**Task item**: Output the line with "Y62V, with the" and every following line to the end of the material, exactly as they appear.
Study material Start Marker
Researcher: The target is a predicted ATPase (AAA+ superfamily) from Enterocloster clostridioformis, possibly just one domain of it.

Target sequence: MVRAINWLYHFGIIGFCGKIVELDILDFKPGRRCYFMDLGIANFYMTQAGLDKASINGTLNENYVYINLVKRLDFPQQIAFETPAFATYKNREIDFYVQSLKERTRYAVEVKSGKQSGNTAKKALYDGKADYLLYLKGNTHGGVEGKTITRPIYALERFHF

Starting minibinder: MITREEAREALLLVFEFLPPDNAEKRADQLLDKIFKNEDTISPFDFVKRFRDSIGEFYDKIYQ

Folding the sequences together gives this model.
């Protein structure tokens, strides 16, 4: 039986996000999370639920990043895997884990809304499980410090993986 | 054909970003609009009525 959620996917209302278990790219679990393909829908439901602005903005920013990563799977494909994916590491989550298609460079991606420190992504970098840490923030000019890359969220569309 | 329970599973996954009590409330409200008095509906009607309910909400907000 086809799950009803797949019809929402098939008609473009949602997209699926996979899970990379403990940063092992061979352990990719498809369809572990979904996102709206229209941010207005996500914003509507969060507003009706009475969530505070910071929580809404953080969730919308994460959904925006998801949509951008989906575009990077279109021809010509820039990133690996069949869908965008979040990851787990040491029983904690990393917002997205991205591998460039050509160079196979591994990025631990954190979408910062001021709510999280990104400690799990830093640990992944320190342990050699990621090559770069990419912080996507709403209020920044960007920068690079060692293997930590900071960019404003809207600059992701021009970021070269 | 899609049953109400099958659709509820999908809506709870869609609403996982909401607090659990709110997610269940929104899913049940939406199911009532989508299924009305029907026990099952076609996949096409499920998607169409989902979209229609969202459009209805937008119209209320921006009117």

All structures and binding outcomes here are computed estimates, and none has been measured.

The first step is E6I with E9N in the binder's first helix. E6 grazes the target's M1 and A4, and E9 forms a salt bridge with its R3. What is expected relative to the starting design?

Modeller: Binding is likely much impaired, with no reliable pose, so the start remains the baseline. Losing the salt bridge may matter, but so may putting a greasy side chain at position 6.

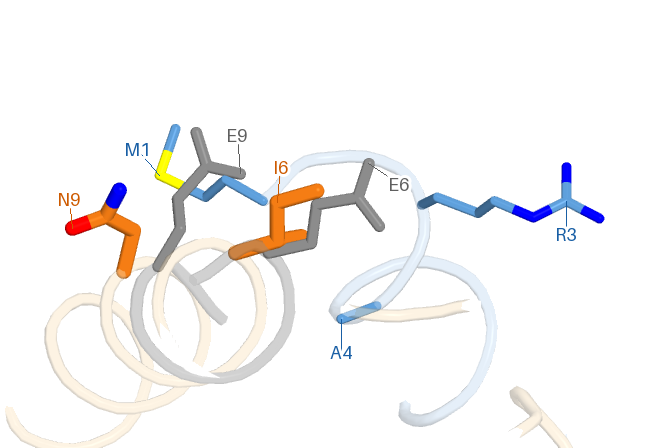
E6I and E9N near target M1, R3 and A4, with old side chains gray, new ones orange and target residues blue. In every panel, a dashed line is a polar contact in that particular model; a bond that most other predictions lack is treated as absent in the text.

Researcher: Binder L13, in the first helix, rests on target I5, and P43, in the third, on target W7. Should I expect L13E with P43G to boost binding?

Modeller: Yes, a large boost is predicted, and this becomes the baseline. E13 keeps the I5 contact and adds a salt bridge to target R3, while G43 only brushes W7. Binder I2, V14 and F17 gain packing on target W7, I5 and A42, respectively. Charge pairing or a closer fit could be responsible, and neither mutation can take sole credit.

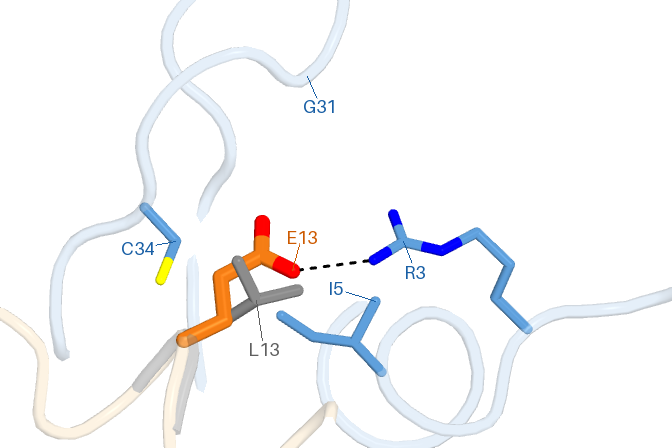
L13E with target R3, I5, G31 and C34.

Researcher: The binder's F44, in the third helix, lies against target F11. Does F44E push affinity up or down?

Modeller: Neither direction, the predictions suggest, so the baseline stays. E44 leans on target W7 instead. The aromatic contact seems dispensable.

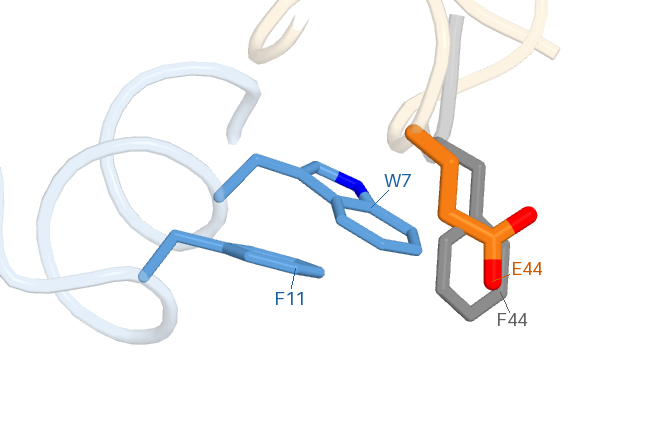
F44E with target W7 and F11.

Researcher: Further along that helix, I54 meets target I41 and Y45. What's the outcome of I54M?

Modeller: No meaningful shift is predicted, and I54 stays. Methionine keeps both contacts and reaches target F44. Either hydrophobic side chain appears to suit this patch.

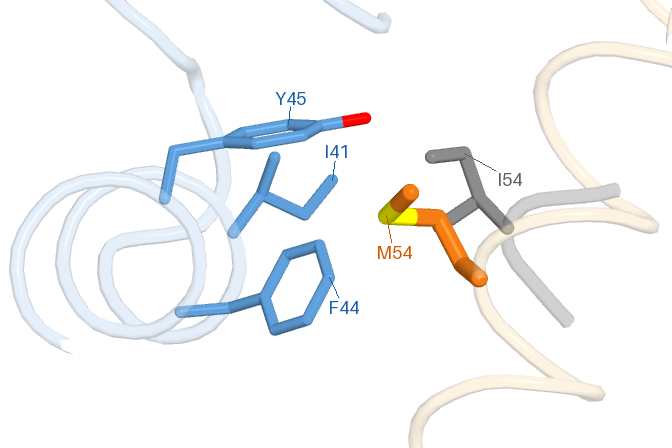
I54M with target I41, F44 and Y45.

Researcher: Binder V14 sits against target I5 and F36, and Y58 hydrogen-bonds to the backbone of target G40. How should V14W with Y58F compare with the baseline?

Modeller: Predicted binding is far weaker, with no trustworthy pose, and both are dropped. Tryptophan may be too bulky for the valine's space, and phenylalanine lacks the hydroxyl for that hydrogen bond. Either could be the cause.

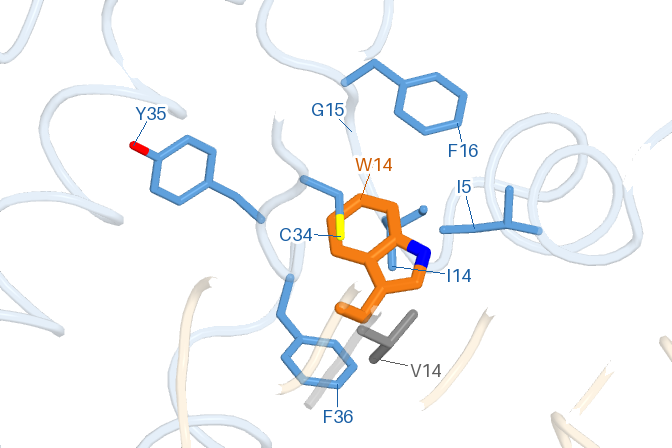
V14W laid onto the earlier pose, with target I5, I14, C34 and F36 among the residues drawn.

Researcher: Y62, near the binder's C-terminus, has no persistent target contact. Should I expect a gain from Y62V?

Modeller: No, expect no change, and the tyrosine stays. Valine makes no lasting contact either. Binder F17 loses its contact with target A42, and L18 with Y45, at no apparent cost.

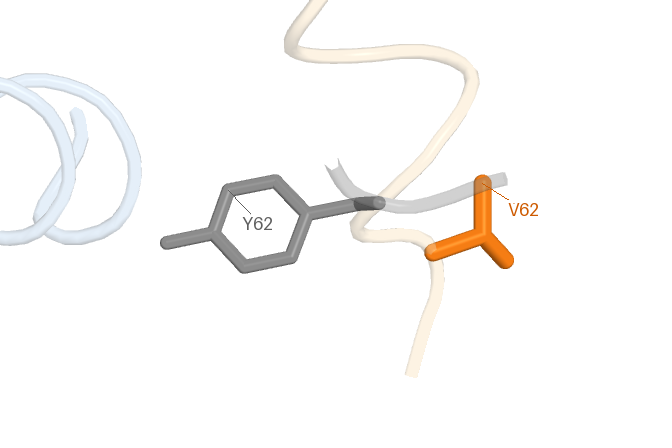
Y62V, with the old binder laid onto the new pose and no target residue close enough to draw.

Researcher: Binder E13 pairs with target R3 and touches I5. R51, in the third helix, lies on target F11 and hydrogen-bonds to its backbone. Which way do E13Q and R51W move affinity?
Study material End Marker
**Solution to this task**:
Y62V, with the old binder laid onto the new pose and no target residue close enough to draw.

Researcher: Binder E13 pairs with target R3 and touches I5. R51, in the third helix, lies on target F11 and hydrogen-bonds to its backbone. Which way do E13Q and R51W move affinity?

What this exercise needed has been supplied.